[About this task]: Every line from the start of the listing below through the line that contains "The binder covered" is to be reproduced word for word.

■ ■ ■

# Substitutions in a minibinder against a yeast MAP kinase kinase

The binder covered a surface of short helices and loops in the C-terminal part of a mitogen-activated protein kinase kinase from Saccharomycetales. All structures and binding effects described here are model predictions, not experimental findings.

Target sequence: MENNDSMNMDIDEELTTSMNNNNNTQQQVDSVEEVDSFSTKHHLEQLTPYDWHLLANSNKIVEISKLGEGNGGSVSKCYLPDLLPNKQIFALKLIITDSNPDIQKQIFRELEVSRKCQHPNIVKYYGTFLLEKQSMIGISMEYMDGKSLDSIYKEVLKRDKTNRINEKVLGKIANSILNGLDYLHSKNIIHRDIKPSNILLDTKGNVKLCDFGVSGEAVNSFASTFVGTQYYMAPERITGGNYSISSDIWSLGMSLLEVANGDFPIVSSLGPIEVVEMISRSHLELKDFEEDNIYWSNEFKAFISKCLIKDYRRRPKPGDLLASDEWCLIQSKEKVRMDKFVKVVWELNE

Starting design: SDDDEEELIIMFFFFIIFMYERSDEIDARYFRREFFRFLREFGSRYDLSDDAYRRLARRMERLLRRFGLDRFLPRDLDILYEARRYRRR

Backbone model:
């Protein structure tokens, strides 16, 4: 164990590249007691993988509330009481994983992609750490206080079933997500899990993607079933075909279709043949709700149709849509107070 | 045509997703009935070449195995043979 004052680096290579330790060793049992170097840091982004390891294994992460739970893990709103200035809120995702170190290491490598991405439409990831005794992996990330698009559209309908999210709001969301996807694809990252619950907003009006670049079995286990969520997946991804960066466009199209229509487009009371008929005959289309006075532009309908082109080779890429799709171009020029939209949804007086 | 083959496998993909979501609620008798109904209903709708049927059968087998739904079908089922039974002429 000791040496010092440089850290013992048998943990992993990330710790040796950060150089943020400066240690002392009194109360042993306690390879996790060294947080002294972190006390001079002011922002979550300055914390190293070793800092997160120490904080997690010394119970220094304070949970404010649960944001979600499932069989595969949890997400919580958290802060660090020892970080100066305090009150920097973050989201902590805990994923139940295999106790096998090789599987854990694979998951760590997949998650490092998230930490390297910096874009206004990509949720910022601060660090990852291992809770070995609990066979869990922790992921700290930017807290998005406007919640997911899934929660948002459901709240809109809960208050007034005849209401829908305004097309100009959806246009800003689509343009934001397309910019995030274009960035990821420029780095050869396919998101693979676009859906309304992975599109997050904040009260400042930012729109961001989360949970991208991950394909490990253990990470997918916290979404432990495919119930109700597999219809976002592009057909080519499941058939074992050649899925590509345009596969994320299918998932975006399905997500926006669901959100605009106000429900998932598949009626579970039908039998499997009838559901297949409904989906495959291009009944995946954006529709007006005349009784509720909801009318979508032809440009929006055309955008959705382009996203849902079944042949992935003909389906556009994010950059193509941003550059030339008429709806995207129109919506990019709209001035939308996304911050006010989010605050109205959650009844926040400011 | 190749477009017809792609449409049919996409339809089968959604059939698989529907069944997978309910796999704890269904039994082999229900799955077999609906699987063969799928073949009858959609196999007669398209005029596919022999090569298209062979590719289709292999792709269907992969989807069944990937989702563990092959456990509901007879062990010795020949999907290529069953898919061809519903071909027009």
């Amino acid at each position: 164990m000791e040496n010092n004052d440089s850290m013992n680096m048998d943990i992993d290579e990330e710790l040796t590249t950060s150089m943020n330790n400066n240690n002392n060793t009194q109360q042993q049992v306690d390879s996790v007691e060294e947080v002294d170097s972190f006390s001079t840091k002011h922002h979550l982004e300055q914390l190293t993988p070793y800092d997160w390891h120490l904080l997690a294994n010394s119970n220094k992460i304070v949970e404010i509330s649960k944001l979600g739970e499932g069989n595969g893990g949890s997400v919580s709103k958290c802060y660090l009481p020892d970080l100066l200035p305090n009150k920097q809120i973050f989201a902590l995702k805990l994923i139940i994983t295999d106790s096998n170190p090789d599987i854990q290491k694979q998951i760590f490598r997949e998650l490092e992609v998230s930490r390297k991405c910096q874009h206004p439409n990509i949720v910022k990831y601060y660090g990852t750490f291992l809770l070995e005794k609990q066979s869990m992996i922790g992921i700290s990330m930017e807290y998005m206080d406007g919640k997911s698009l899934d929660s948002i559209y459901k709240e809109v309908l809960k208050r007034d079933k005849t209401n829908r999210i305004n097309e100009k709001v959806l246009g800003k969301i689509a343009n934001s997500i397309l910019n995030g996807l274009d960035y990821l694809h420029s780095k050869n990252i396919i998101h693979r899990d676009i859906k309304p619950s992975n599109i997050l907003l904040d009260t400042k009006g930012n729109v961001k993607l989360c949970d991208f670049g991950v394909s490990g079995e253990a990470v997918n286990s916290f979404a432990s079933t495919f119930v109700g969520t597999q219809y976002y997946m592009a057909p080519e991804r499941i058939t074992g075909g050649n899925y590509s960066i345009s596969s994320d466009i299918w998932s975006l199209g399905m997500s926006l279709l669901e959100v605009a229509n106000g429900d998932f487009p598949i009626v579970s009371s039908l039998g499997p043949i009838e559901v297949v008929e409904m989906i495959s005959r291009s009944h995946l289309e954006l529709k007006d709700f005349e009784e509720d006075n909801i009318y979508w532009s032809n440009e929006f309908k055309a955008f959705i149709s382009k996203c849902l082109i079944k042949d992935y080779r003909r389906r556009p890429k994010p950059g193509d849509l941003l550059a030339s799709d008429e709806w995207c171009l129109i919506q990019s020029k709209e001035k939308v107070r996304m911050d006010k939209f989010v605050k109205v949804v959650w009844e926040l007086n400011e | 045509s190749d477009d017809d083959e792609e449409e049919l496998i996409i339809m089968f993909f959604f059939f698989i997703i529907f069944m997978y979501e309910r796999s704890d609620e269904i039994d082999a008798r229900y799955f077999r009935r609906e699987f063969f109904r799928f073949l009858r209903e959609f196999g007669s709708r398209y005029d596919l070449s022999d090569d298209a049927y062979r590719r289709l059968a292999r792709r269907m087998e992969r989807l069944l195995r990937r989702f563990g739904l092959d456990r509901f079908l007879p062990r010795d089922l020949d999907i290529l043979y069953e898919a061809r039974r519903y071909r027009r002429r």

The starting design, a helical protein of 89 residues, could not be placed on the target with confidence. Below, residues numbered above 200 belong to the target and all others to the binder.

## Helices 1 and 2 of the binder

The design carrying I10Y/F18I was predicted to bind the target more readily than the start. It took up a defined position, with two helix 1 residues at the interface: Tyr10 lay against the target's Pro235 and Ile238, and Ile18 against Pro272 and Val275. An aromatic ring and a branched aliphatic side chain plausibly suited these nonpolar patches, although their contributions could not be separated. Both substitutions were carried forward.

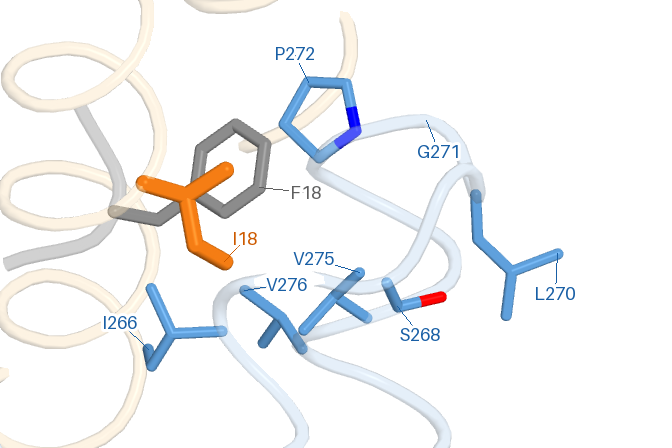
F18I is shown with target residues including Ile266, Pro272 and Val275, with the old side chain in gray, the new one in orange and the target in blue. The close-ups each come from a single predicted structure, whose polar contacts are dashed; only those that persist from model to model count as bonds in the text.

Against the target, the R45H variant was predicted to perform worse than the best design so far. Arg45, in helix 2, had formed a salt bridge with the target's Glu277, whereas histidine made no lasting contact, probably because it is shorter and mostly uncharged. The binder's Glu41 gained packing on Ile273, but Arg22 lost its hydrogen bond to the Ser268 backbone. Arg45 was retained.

■ ■ ■

[Exercise answer]:
# Substitutions in a minibinder against a yeast MAP kinase kinase

The binder covered a surface of short helices and loops in the C-terminal part of a mitogen-activated protein kinase kinase from Saccharomycetales. All structures and binding effects described here are model predictions, not experimental findings.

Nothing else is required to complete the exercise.